How are object images represented in the monkey brain?

I. Fujita
Department of Cognitive Neuroscience, Osaka University Medical School, and PRESTO, Research Development Corporation of Japan, Suita, Osaka 565, Japan.

The retina transmits visual information to the brain in the form of activity in neurons arrayed on a 2-dimensional plane, each encoding local luminance an/or wavelength. This information is then processed step-by-step along the visual pathway, and a neuronal representation of objects should finally acquire characteristics that are useful and efficient for object recognition. We investigated how this is done in the monkey brain by studying area TE of the inferior temporal cortex. This area occupies the final stage of the macaque visual cortical pathway crucial for object recognition, and its functional architecture should reflect the final form of object representation in the brain.

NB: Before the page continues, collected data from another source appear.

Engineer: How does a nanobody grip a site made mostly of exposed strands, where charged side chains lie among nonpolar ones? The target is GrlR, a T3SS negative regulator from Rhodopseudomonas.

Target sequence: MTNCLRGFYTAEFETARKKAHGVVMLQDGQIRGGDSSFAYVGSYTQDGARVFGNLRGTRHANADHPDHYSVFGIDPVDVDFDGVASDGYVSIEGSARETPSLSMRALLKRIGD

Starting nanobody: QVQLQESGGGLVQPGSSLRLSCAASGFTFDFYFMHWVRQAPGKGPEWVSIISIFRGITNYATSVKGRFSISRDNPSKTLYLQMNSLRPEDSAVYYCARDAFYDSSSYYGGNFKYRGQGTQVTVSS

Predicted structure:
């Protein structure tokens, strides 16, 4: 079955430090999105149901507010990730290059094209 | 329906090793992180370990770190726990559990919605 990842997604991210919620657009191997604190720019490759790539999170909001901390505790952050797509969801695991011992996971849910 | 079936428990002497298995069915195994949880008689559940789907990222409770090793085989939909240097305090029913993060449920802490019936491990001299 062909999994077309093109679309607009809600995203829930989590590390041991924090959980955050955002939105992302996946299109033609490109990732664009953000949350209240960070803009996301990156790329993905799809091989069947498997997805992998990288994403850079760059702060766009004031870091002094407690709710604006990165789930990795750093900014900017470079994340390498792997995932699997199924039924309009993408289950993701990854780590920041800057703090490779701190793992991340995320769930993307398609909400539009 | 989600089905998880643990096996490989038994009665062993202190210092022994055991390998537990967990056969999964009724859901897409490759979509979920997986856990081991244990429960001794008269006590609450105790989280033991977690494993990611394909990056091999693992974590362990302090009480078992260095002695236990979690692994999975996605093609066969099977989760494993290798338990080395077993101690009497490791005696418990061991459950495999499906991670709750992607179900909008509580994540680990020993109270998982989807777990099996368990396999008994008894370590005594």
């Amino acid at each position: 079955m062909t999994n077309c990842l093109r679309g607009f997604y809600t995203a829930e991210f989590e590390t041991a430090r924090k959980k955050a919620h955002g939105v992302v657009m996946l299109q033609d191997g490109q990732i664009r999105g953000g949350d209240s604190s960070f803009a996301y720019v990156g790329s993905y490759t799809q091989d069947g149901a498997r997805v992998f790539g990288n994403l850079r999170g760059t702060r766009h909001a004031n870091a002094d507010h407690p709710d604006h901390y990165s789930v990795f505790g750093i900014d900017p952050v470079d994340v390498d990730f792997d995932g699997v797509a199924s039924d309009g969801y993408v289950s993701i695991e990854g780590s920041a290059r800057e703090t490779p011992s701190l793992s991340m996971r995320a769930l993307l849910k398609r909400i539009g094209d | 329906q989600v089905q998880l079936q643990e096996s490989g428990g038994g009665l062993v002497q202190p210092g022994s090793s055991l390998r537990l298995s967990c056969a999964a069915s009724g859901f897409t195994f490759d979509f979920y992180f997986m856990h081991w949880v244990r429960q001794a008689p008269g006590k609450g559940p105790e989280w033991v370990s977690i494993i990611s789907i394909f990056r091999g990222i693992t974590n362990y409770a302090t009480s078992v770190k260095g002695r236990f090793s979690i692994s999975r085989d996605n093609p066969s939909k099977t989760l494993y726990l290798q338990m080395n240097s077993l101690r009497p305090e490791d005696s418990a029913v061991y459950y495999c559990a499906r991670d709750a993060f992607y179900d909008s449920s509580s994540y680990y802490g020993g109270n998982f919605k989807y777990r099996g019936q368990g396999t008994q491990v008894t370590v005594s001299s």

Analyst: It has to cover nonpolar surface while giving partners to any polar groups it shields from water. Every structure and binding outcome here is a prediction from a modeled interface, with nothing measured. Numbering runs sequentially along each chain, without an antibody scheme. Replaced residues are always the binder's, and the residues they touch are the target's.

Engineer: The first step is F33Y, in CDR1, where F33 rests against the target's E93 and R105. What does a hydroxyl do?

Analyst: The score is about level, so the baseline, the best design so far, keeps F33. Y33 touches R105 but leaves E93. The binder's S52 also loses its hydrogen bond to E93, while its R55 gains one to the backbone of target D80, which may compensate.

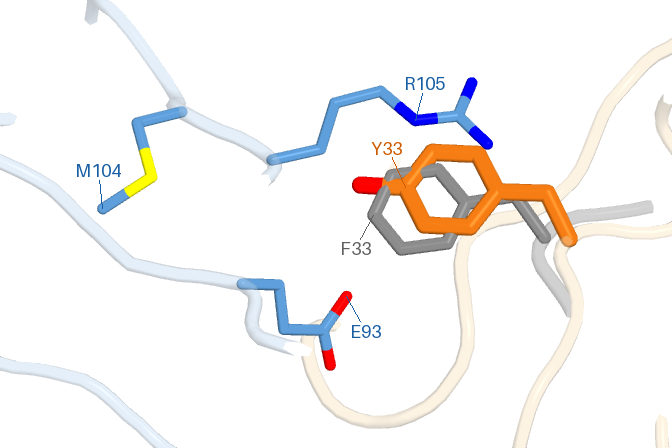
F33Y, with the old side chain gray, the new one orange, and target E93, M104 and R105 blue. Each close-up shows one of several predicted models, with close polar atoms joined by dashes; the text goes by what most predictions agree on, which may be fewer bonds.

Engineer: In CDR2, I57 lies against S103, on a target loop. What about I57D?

Most TE cells do not respond to all objects, but to a subset, often only a few, objects among hundreds of objects tested. These cells are selective for visual features shared by the objects, such as a particular shape, color, texture or a combination of these. Although stimulus features critical for activating TE cells are more complex than those at earlier visual cortices, they are still simpler than the complex features of objects around us. Individual TE cells do not signal abstract representation of a particular object.

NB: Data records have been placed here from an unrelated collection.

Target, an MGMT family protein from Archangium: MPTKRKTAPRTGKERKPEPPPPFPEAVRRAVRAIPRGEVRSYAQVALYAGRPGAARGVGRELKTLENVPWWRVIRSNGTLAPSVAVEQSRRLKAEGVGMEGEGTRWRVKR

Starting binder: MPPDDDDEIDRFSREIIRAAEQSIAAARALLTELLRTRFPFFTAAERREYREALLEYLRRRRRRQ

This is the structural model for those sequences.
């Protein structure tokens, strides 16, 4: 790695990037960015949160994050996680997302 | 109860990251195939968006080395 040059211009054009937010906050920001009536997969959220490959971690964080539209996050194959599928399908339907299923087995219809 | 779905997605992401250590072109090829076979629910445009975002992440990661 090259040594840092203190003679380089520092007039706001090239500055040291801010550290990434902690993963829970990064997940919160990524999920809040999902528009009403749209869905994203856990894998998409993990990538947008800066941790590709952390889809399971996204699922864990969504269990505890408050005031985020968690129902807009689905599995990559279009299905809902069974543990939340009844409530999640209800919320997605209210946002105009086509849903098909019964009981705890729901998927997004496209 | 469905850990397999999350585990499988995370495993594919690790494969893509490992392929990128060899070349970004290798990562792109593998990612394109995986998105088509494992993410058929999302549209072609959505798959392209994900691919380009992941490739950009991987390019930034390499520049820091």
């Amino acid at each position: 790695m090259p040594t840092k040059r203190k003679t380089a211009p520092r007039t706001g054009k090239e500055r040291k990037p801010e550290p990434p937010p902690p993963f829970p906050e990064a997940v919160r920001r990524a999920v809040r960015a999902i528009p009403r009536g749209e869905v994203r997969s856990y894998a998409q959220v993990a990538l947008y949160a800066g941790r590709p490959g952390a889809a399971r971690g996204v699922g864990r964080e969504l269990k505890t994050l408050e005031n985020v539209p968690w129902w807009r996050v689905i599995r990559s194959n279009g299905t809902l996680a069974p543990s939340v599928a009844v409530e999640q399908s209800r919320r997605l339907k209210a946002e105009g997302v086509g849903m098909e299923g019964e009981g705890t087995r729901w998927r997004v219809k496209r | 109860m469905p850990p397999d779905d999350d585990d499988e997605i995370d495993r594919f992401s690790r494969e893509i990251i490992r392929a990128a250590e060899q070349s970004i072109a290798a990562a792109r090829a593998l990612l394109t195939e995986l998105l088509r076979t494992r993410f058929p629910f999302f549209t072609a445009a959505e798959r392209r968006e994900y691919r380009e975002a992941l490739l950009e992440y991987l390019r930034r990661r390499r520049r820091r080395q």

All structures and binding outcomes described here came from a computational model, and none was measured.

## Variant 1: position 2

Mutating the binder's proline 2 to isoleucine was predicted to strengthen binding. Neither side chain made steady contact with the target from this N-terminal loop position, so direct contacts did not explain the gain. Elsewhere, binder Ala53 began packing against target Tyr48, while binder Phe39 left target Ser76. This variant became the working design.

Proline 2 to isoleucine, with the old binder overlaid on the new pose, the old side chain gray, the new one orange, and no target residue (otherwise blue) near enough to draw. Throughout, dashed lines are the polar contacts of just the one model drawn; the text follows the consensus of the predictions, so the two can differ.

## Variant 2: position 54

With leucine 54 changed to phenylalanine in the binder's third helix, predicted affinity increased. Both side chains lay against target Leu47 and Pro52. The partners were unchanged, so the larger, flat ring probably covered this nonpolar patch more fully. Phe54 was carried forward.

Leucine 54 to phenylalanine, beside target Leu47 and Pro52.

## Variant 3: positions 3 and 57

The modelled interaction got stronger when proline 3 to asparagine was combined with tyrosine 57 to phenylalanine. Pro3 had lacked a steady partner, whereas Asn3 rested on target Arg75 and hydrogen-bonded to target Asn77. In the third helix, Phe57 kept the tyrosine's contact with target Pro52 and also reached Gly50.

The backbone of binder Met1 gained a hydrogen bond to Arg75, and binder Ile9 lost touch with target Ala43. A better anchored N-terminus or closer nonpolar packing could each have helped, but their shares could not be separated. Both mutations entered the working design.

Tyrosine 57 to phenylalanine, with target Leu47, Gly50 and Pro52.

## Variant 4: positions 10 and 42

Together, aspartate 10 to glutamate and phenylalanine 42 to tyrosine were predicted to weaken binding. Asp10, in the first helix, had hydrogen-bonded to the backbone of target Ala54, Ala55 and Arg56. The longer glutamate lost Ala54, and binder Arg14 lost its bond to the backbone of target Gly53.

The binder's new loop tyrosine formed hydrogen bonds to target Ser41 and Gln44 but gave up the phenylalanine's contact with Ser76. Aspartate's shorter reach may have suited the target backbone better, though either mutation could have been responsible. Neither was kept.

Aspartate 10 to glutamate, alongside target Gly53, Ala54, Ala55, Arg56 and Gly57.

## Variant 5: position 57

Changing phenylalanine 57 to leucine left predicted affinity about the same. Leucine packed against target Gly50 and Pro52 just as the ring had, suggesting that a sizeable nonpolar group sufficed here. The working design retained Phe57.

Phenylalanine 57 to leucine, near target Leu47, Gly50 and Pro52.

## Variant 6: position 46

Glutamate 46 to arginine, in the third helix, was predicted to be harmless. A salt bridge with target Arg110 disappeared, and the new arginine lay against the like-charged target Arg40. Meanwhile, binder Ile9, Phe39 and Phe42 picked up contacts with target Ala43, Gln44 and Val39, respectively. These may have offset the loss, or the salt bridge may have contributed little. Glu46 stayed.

TE cells with similar selectivity cluster in multiple columns separated by those with different stimulus preferences. Stimuli which activate cells in one column do not excite cells in adjacent columns. The width of each column is 0.4-0.5 mm on average. Repeated recordings from the same site suggest that stimulus selectivity of columns remains stable for at least 30 days. The discreteness and temporal stability of TE columns allow us to estimate the number of columns in area TE. The number is estimated to be 1300-2000. The number of distinct object features represented in the TE may be smaller than this number, because there appear to be multiple columns selective for similar features.
Although stimulus selectivity of columns remains stable in the present experimental conditions, this does not exclude the possibility that the columns in the TE can be reorganized under certain circumstances. Indeed, stimulus selectivity of cells in the TE and an adjacent area in the perirhinal cortex has been shown to change when monkeys are trained to memorize and discriminate artificially synthesized shapes. The results, taken together, suggest that TE columns are dynamically maintained and, when necessary, can undergo changes.

When a monkey sees an object, a particular subset of columns, not the entire TE, or a single column, or a single “grandmother” cell, will be activated by the image. Different component features of the object activate different subsets of columns. The composition of the entire image may be represented by the combination of active columns. One TE may hold only a few hundred of the components expressed in columns, but the principle of combination allows the TE to represent an almost infinite number of objects. Exactly how component features create an image of the whole object remains enigmatic.

Supported by grants from the Uehara Memorial Foundation, the Casio Science Promotion Foundation, the Ichiro Kanehara Foundation, and the Ministry of Education, Science and Culture, Japan (No. 07252218).